Consciousness Causes Collapse Part 2: Telepathic Entanglement

This continues the thought processes of my previous post, and continues to draw on inspiration from Dr. Amit Goswami (Netflix).

So if consciousness itself chooses the eventual states of quantum systems, maybe we can choose the states of all sorts of systems around us, including those in, say, another person’s brain. Even the subtlest of differences in the position of subatomic particles in neurons will affect their behavior. Now I’m not suggesting that we can just change someone’s mind all of a sudden—just that given a variety of ways their thought process could go, perhaps we can choose the one that makes the most sense to us.

Goswami describes an incredible experiment to illustrate this possibility. Two people meditate together for 20 minutes with the intent of achieving “direct communication.” Then they are placed in separate Faraday chambers, rooms impervious to all known forms of communication, and told to maintain their connection. Subject A has lights flashed in its eyes. Subject B is monitored by an EEG machine, and its readings correspond to the light flashes shown to Subject A.

The correct conclusion is, WHAT?!?!?!

Now, the experiment has apparently been repeated in different laboratories, but I haven’t been able to find any complete published texts. I also know far too little about statistics to understand how significantly the EEG of B correlate with the flashes shown to A. But the implication here is that we possess a form of telepathic communication that modern science cannot explain.

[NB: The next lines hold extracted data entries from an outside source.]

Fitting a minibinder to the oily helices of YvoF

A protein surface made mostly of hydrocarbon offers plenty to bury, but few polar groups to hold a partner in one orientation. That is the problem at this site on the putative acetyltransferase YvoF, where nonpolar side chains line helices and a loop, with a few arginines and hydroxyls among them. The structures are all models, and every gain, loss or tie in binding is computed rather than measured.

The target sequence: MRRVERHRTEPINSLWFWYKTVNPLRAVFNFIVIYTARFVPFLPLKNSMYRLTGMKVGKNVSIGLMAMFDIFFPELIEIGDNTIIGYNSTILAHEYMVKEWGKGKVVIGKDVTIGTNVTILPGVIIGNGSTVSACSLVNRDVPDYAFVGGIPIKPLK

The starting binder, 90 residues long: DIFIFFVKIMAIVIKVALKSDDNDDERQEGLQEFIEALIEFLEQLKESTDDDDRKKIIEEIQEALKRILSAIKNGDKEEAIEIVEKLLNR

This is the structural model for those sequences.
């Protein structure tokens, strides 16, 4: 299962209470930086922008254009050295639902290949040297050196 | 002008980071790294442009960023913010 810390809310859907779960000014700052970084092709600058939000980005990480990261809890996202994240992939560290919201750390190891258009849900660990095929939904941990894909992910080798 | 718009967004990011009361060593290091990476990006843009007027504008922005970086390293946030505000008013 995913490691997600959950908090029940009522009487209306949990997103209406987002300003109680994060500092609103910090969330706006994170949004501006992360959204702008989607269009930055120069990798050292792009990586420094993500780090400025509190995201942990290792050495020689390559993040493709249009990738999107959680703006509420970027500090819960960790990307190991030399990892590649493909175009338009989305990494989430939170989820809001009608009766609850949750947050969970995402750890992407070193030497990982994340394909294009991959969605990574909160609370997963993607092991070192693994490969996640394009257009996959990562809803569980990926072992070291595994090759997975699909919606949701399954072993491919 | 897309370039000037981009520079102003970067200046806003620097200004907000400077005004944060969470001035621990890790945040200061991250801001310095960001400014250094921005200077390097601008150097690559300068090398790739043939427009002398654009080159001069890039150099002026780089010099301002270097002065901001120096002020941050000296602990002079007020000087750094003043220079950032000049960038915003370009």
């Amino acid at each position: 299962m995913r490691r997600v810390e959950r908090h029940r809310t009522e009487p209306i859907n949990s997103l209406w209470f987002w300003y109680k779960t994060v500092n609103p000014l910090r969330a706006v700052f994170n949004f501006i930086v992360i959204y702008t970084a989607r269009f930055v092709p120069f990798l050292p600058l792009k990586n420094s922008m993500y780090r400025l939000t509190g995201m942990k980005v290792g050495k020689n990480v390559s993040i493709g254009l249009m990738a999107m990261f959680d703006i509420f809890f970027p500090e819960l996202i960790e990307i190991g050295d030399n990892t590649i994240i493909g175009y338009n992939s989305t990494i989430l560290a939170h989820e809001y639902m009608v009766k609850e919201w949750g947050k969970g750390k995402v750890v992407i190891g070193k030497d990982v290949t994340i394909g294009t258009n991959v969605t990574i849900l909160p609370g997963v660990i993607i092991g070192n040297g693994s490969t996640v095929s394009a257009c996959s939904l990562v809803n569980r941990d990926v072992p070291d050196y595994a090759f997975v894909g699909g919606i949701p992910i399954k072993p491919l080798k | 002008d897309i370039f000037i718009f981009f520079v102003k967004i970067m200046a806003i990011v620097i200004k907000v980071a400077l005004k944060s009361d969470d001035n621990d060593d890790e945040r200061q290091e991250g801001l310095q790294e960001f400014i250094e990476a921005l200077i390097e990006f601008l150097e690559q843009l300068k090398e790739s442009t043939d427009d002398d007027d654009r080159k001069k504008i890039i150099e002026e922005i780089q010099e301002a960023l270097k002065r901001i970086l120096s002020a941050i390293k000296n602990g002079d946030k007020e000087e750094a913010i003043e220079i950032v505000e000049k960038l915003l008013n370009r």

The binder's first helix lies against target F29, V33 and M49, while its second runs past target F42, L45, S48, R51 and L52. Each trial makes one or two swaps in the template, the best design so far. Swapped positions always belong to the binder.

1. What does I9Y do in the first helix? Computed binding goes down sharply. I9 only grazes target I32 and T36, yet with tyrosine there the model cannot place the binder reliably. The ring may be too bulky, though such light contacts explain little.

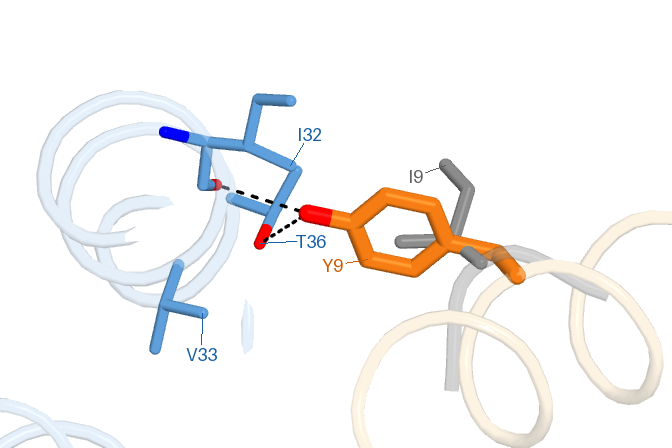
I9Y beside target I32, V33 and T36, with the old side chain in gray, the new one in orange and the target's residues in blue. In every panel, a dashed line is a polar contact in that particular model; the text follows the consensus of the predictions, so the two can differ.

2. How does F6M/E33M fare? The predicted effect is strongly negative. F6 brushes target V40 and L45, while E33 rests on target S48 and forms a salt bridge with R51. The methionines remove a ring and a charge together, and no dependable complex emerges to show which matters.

What could this be?

Well if we return to quantum theory, consider the notion of quantum entanglement. Here, imagine you have particles A and B. They could be across the room from each other, or across the universe (ahem). When particle A is observed and it collapses into a definite state (e.g. clockwise spin), particle B, when measured, will always have a corresponding state (counterclockwise spin). The weirdness here is that the “information” about the way A collapsed somehow instantaneously informs the collapsed state of B. The information can travel faster than the speed of light—faster than, we thought, the fastest thing out there.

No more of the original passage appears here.